What the task asks:
Repeat only the stretch of lines below that runs from the line with "Structural biologist: It is predicted" through the line with "Structural biologist: It is expected", unaltered.

Data for this exercise:

= Beginning of Section =

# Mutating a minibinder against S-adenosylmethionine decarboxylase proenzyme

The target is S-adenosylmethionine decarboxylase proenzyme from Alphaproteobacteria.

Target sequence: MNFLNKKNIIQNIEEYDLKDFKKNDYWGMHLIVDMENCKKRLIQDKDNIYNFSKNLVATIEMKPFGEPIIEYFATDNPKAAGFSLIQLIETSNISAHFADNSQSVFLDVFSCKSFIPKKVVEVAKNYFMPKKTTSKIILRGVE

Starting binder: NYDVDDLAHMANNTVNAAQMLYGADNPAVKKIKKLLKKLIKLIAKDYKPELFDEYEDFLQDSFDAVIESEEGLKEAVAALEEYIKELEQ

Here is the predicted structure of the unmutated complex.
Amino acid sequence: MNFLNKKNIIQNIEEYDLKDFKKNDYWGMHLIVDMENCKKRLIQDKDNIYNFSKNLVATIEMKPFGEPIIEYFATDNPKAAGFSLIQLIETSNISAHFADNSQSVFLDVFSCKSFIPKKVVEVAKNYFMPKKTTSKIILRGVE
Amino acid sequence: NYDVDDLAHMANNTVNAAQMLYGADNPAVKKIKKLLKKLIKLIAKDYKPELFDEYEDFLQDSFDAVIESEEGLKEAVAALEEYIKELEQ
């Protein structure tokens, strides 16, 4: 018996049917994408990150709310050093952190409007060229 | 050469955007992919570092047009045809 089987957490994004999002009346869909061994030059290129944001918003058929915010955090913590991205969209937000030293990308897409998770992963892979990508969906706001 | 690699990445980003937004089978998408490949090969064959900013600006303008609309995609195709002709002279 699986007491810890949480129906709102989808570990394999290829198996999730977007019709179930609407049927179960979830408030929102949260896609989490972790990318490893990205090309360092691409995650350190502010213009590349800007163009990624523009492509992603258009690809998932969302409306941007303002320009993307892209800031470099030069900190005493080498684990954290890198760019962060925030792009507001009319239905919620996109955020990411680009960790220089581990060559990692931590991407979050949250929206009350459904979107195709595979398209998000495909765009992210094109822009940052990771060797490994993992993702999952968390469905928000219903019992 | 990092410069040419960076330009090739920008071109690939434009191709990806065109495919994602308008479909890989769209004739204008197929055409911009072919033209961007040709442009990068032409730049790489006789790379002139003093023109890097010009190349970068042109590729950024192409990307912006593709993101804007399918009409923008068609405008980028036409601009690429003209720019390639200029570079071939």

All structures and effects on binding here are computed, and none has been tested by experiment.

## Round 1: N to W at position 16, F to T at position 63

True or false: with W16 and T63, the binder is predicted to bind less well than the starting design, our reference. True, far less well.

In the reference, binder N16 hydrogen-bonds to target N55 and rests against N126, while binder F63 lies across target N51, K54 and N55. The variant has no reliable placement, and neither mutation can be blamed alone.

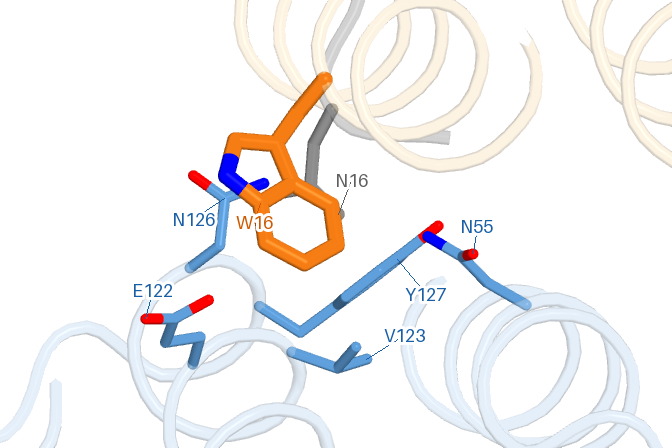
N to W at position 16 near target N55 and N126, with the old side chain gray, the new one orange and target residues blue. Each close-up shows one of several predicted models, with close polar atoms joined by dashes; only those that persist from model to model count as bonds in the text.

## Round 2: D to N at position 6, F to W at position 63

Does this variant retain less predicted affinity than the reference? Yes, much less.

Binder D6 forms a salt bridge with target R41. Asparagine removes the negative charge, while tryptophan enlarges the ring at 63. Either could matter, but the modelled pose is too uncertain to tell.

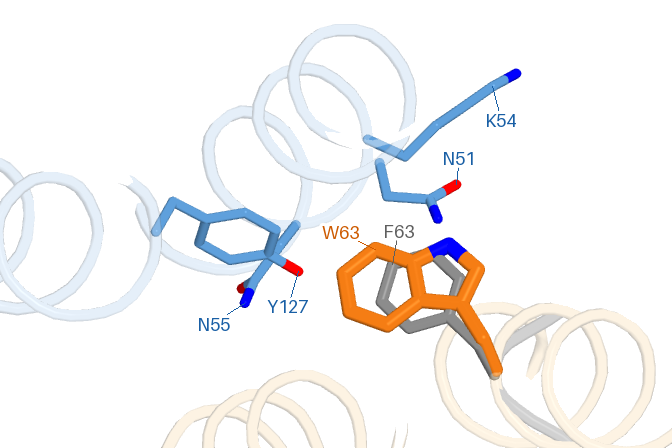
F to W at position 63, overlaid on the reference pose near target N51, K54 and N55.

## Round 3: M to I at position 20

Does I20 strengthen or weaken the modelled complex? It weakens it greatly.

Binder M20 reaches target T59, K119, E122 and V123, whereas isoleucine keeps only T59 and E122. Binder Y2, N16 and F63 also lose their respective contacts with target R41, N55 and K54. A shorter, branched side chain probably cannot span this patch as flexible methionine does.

= End of Section =
= Beginning of Section =

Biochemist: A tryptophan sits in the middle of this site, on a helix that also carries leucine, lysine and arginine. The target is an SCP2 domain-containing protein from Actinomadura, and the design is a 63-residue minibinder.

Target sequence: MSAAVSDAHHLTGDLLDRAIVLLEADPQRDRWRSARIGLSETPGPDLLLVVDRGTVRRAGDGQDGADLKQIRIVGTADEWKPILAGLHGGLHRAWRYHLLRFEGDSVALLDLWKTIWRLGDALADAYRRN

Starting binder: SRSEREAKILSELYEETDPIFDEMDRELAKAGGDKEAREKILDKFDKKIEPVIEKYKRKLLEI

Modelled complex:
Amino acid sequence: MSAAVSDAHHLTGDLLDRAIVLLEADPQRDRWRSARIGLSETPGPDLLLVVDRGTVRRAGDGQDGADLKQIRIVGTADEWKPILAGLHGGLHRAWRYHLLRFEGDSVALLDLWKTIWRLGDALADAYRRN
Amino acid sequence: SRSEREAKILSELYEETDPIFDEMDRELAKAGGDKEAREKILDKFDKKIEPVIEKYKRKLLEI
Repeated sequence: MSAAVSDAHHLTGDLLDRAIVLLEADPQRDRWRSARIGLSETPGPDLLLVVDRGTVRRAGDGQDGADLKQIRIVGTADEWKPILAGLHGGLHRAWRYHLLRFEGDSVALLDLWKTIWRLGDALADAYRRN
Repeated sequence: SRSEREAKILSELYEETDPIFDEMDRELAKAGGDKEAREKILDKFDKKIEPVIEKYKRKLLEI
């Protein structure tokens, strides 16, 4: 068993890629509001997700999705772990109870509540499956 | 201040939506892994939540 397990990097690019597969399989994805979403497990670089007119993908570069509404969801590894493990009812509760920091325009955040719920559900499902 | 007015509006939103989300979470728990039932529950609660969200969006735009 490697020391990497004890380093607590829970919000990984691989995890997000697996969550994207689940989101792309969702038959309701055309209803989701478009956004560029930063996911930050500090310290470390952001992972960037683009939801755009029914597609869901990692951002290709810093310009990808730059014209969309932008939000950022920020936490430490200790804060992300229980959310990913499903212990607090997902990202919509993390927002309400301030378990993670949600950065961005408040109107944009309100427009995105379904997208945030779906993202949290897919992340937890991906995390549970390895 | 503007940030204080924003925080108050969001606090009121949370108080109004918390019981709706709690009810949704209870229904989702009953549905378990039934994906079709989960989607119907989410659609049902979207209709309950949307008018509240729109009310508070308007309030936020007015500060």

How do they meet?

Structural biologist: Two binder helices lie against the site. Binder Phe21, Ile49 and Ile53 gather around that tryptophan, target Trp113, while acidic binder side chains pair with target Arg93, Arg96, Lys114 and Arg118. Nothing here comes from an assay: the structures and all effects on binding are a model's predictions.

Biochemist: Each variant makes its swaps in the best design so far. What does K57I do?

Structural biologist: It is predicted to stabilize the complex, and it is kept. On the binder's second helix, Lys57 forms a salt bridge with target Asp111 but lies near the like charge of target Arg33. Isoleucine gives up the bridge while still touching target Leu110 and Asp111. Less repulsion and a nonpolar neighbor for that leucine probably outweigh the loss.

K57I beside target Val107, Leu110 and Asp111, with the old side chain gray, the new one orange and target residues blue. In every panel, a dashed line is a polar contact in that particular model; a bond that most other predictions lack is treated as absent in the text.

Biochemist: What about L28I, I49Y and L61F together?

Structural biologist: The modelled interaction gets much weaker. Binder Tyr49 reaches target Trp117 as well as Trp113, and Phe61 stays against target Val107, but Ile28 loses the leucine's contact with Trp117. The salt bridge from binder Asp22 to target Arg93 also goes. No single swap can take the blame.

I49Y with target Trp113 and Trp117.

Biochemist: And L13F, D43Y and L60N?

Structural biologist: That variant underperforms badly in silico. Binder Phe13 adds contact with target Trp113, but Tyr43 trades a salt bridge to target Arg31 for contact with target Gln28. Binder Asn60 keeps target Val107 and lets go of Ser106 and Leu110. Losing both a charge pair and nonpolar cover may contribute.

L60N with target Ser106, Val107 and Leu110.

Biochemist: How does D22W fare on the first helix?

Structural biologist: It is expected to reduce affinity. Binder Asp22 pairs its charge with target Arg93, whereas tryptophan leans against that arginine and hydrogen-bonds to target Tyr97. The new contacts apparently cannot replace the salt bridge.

= End of Section =
= Beginning of Section =

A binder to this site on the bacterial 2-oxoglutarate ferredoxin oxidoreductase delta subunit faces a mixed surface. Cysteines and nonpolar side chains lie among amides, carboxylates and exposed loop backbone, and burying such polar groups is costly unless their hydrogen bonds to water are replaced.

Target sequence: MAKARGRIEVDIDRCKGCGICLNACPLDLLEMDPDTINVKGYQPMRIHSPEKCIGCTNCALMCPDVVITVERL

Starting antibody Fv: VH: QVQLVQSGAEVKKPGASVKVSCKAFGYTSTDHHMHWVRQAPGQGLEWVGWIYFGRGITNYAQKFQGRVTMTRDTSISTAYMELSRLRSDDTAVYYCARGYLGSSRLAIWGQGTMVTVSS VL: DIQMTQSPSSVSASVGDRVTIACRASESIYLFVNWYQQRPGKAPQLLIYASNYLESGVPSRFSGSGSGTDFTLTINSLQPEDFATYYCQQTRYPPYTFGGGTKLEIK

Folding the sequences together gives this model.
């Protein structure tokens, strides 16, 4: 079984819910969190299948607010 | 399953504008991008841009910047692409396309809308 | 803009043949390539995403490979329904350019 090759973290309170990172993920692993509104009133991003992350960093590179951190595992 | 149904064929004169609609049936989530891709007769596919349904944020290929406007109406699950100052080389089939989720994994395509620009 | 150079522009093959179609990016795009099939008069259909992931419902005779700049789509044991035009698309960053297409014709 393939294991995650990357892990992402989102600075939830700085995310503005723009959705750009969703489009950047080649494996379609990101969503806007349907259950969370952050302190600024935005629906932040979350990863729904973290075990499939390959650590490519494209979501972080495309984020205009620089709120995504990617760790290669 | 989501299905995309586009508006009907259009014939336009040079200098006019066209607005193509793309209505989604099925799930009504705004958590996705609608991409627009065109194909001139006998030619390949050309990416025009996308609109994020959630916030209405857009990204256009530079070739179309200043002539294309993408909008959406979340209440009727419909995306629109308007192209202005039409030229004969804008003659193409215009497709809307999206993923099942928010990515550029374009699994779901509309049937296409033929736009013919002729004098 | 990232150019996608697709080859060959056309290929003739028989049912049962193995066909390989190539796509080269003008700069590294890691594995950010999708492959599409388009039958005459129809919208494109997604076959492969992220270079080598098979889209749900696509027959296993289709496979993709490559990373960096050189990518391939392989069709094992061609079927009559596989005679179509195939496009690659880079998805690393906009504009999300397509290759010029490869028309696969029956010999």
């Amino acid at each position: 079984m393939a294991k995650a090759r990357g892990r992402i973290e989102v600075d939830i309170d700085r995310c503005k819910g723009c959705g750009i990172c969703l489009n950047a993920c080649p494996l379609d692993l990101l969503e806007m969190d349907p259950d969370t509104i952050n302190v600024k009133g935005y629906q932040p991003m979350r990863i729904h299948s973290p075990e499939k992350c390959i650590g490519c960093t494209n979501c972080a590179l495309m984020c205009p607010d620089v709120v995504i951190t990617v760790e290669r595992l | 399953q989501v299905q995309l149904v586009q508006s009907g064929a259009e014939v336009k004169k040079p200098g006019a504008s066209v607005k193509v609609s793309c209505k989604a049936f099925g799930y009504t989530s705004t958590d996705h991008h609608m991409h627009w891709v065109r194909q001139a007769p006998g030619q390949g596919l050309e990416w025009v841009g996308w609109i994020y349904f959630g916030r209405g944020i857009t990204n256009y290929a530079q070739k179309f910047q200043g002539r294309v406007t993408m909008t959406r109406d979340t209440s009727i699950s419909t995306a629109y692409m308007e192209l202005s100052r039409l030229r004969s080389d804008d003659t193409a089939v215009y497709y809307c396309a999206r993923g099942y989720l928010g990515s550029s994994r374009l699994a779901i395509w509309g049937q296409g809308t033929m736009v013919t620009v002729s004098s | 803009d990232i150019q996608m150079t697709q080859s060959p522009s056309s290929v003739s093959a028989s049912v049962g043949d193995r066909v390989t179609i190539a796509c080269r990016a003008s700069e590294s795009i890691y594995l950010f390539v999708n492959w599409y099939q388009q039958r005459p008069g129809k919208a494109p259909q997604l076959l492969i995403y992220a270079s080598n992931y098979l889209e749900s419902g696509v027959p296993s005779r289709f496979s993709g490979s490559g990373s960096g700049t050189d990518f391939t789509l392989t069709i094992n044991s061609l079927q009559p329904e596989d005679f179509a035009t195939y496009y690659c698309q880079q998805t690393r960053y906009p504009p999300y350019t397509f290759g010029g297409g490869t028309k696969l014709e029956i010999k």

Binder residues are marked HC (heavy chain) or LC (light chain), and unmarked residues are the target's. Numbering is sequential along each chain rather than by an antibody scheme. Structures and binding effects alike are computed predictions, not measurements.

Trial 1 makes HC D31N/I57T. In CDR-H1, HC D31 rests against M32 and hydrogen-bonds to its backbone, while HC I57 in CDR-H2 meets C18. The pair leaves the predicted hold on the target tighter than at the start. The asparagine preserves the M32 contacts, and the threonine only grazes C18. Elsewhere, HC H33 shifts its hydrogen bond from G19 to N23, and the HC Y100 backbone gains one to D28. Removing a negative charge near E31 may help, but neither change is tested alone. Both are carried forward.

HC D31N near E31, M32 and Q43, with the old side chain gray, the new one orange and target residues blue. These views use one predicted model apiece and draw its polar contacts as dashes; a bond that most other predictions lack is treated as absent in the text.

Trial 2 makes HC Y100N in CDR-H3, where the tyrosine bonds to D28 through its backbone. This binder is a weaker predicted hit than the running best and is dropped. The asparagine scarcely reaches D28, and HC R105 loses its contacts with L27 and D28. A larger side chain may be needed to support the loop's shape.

= End of Section =

Exercise result:
Structural biologist: It is predicted to stabilize the complex, and it is kept. On the binder's second helix, Lys57 forms a salt bridge with target Asp111 but lies near the like charge of target Arg33. Isoleucine gives up the bridge while still touching target Leu110 and Asp111. Less repulsion and a nonpolar neighbor for that leucine probably outweigh the loss.

K57I beside target Val107, Leu110 and Asp111, with the old side chain gray, the new one orange and target residues blue. In every panel, a dashed line is a polar contact in that particular model; a bond that most other predictions lack is treated as absent in the text.

Biochemist: What about L28I, I49Y and L61F together?

Structural biologist: The modelled interaction gets much weaker. Binder Tyr49 reaches target Trp117 as well as Trp113, and Phe61 stays against target Val107, but Ile28 loses the leucine's contact with Trp117. The salt bridge from binder Asp22 to target Arg93 also goes. No single swap can take the blame.

I49Y with target Trp113 and Trp117.

Biochemist: And L13F, D43Y and L60N?

Structural biologist: That variant underperforms badly in silico. Binder Phe13 adds contact with target Trp113, but Tyr43 trades a salt bridge to target Arg31 for contact with target Gln28. Binder Asn60 keeps target Val107 and lets go of Ser106 and Leu110. Losing both a charge pair and nonpolar cover may contribute.

L60N with target Ser106, Val107 and Leu110.

Biochemist: How does D22W fare on the first helix?

Structural biologist: It is expected to reduce affinity. Binder Asp22 pairs its charge with target Arg93, whereas tryptophan leans against that arginine and hydrogen-bonds to target Tyr97. The new contacts apparently cannot replace the salt bridge.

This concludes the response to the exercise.